Я в общих чертах передал «Дикообразу» свой разговор с «Барсуком».
– Ну, я так и предполагал, – оказал он. – А что касается твоего заявления об уходе, то кто тебе мешает оставить все так, как есть, пока не наступит решительный момент?
Я так и поступил, как советовал «Дикообраз».
«Дикообраз» подал заявление об уходе, попрощался со всеми преподавателями и даже для виду переселился в гостиницу «Минатоя», но потом незаметно вернулся в Сумита. Он остановился там в гостинице «Масуя» на втором этаже, в комнате, выходившей на улицу, и принялся караулить, наблюдая через сёдзи. Об этом знал я один.
Если «Красная рубашка» ходит туда тайком – ясно, что он приходит ночью. Вечером он мог бы попасться на глаза школьникам или еще кому-нибудь, поэтому мы решили, что он придет не раньше, чем в десятом часу. Первые два вечера я тоже караулил часов до одиннадцати, но «Красная рубашка» не показывался. На третий день мы вели наблюдение с девяти до половины одиннадцатого, и опять зря. Что может быть глупее, чем возвращаться домой среди ночи, понапрасну потратив время!

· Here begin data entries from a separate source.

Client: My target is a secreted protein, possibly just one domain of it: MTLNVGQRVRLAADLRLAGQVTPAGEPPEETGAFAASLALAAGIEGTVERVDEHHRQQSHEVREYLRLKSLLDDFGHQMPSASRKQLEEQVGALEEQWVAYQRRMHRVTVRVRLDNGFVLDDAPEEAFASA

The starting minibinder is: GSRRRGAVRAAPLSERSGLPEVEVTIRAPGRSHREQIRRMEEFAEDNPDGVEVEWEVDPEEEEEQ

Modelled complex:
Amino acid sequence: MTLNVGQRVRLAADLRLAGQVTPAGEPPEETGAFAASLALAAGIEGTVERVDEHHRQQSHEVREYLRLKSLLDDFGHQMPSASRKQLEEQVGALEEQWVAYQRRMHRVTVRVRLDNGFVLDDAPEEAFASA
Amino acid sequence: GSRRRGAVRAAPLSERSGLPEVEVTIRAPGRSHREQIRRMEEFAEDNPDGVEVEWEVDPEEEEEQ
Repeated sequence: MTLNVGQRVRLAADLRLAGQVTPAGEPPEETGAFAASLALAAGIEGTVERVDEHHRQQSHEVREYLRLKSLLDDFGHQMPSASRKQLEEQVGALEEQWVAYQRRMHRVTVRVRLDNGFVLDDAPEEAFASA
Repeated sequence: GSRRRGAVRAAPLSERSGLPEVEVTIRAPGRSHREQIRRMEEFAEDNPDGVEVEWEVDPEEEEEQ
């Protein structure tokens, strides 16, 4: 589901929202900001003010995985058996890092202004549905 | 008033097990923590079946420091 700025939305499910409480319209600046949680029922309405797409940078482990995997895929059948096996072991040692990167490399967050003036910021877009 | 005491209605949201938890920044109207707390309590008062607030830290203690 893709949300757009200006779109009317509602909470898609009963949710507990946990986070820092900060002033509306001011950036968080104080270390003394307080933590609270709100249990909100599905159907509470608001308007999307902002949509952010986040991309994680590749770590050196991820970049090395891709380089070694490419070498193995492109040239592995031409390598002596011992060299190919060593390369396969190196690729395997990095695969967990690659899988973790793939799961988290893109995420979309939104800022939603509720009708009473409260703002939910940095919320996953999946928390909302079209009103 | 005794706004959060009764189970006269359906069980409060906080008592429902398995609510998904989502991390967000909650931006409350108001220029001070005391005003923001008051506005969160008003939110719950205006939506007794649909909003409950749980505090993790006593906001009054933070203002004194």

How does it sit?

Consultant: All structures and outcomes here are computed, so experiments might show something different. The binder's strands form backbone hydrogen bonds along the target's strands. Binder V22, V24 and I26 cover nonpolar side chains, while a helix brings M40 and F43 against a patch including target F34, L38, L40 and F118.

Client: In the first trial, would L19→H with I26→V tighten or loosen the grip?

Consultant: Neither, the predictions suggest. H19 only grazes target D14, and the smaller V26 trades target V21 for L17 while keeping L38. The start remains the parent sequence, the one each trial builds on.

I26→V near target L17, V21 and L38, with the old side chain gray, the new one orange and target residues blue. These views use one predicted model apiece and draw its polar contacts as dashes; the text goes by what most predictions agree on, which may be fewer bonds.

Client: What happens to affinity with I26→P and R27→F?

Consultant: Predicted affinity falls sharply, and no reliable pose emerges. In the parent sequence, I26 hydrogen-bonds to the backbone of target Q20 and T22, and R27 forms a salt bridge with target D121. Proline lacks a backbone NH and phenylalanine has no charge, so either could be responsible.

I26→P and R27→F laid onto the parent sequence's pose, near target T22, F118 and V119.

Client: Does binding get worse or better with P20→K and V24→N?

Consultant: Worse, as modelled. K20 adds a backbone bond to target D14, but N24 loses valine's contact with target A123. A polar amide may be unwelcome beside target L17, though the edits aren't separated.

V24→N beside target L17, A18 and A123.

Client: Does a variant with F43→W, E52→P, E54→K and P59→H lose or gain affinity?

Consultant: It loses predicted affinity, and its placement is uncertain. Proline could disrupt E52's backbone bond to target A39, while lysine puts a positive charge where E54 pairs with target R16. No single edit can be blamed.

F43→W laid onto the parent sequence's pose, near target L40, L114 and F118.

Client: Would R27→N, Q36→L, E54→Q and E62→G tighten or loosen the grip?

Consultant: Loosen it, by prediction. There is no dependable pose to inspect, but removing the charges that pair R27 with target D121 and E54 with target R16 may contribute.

На четвертый-пятый день моя хозяйка немного заволновалась:
– У вас ведь жена есть, а вы по ночам развлекаетесь! Прекратили бы лучше, – посоветовала она мне.
Но мои поздние отлучки были совсем не похожи на развлечения. Я хотел сам вместо небесного правосудия покарать «Красную рубашку» – вот для чего были всеэги мои «развлечения». Уже целую неделю я регулярно ходил подстерегать его, и все напрасно. Мне стало скучно. У меня характер порывистый, когда я с жаром за что-нибудь берусь, то могу и ночь без сна провести, но зато долго бездействовать – это не по мне. Даже если это нужно для того, чтобы выступить в роли правосудия, рано или поздно все равно надоест. Словом, на шестой день мне все это наскучило, а на седьмой я подумал: «Может, перерыв сделать?…» Но «Дикообраз» держался стойко. С девяти часов вечера и пока не переваливало за полночь, не отрывая глаз от сёдзи, он следил за всеми, кто проходил под газовым фонарем у «Кадоя». А когда я приходил, он поражал меня своими статистическими данными: сколько было посетителей, сколько пришло постояльцев, сколько женщин.

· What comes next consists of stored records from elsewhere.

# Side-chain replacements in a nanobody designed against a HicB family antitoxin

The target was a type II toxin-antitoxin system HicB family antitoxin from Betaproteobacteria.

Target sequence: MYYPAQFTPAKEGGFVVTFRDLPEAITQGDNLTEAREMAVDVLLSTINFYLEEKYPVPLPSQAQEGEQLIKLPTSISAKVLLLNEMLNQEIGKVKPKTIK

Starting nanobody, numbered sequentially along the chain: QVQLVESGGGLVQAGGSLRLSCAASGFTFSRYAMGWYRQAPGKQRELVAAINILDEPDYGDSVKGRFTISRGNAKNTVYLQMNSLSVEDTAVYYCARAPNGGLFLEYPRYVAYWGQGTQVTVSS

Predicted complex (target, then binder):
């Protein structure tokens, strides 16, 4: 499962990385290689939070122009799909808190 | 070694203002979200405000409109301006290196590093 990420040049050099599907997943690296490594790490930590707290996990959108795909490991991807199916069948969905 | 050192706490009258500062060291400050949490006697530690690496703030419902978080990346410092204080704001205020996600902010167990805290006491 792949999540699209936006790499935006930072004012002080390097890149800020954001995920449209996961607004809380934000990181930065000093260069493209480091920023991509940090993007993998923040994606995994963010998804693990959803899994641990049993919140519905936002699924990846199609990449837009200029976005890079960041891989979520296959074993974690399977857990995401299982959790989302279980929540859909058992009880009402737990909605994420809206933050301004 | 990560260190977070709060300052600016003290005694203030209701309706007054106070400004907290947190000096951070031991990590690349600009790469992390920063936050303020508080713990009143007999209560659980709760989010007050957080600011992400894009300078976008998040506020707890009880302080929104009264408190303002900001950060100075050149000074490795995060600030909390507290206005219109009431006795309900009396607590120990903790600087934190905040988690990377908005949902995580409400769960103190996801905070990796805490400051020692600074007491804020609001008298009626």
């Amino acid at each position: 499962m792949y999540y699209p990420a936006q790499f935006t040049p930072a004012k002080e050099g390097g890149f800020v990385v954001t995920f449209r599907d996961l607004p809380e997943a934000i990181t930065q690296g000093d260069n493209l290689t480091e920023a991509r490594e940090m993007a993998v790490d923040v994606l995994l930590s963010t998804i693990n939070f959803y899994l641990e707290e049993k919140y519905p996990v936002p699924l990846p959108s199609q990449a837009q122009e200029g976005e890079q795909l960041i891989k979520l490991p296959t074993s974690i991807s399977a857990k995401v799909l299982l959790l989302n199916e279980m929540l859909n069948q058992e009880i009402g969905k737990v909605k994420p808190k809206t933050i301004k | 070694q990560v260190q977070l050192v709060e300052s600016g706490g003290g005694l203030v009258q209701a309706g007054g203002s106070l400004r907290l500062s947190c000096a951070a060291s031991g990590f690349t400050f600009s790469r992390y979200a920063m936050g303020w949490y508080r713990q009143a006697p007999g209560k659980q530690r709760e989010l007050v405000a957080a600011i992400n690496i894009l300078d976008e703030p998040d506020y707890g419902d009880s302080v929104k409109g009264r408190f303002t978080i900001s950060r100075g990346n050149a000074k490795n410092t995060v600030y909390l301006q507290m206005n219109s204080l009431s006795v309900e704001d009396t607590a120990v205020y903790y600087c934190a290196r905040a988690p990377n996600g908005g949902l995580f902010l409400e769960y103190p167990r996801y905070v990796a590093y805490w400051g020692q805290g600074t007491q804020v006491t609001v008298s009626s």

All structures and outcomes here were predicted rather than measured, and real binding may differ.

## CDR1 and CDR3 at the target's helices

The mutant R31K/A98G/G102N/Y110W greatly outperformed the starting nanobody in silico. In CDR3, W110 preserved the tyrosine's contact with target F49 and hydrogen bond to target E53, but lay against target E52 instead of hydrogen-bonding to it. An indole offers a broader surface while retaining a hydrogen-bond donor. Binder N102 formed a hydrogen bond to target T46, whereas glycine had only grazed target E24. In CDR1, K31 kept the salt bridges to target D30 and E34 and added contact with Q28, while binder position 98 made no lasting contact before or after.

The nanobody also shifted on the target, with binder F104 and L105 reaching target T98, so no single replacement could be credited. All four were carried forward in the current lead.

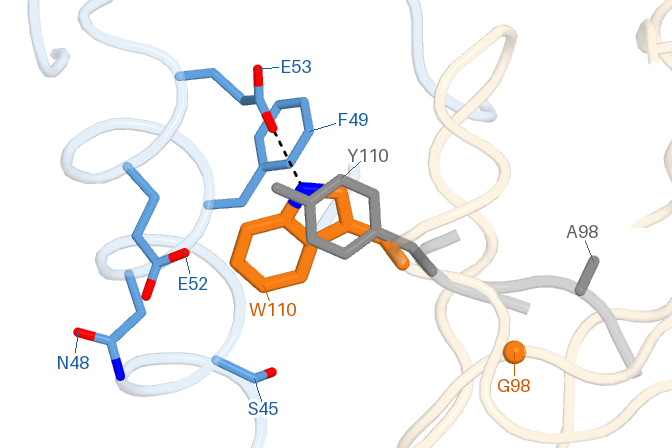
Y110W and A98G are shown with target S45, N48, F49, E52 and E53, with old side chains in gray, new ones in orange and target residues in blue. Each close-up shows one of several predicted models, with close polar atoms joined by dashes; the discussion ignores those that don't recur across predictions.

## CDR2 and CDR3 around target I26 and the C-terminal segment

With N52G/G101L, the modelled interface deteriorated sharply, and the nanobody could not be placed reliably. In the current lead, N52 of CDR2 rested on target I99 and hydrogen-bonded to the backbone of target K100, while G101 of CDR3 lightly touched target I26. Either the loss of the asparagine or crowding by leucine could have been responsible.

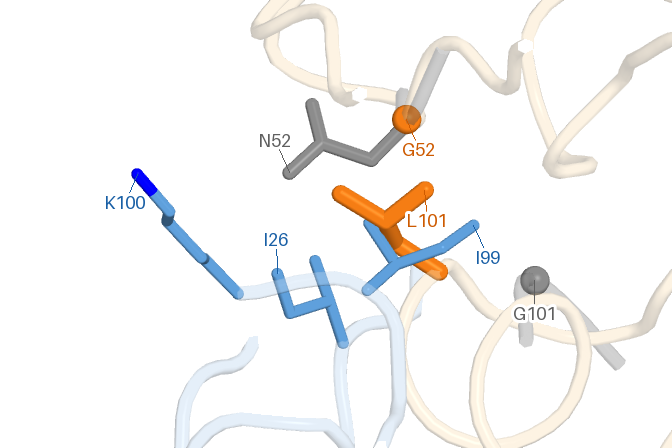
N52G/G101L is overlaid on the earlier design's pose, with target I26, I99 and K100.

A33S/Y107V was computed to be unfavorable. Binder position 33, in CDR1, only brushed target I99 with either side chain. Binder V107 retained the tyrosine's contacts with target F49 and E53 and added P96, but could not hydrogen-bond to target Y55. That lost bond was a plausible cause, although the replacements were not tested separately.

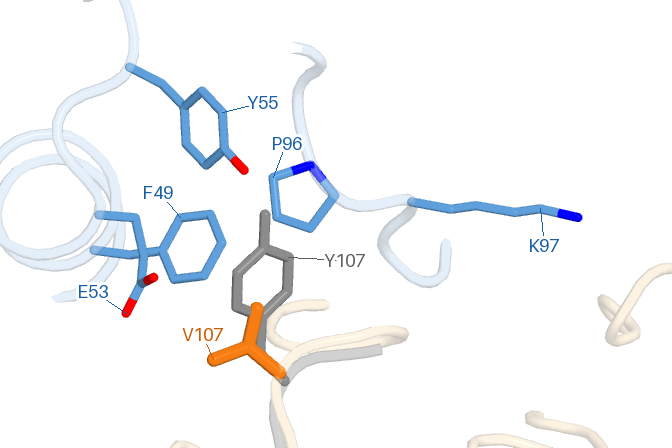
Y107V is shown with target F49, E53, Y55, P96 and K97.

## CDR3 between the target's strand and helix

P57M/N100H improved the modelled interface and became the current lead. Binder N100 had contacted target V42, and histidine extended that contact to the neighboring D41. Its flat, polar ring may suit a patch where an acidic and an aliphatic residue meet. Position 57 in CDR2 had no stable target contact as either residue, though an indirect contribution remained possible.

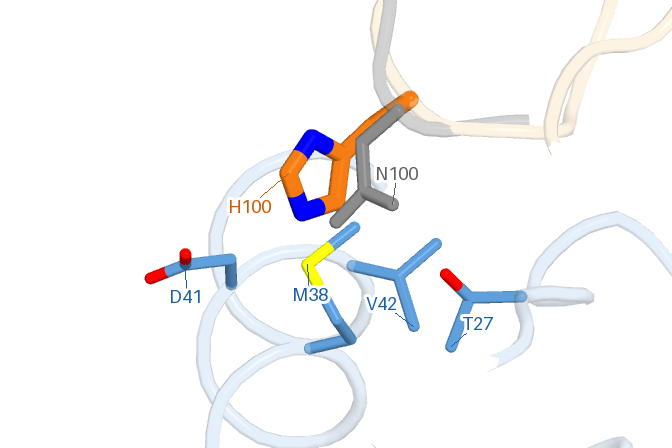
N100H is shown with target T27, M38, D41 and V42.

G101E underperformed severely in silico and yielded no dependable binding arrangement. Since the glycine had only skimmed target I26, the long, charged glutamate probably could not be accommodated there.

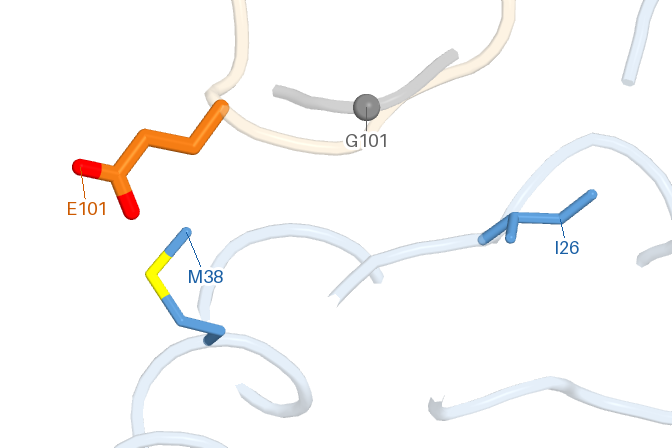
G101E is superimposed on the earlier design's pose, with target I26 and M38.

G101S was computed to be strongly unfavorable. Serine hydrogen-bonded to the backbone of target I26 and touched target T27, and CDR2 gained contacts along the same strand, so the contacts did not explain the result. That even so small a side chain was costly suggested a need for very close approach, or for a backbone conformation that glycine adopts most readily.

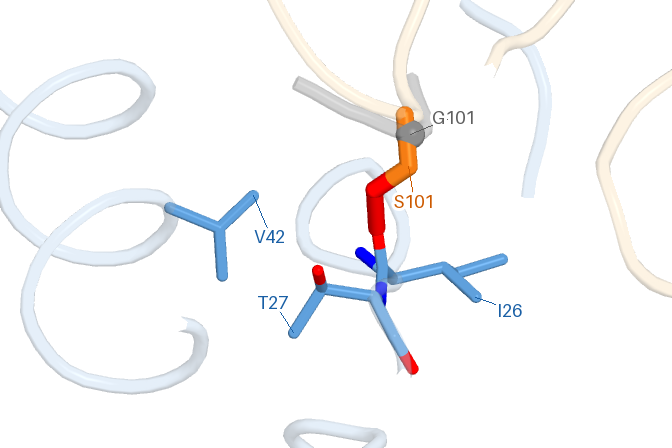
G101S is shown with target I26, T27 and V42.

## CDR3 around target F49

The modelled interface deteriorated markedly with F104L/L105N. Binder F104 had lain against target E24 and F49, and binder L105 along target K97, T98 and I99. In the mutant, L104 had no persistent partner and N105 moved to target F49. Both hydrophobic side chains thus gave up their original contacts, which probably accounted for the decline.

– А тебе не кажется, что он не придет?… – спрашивал я.
– Гм… обязательно должен прийти, – отвечал он, скрестив руки на груди и по временам вздыхая.
Бедняга! Ведь если «Красная рубашка» не придет сюда, так «Дикообразу» во всю жизнь не удастся покарать его небесной карой!
На восьмой день я ушел из дому часов в семь. Сперва я не спеша пошел принять ванну, потом там же, в Сумита, купил восемь штук яиц. Это была необходимая мера, ибо моя квартирная хозяйка совсем замучила меня своим сладким картофелем. Яйца я положил в рукава – четыре в правый рукав и четыре в левый, свое красное полотенце перекинул через плечо и, заложив руки за пазуху, пошел в гостиницу «Масуя»; там я поднялся по лестнице, раздвинул перегородку и вошел в комнату «Дикообраза».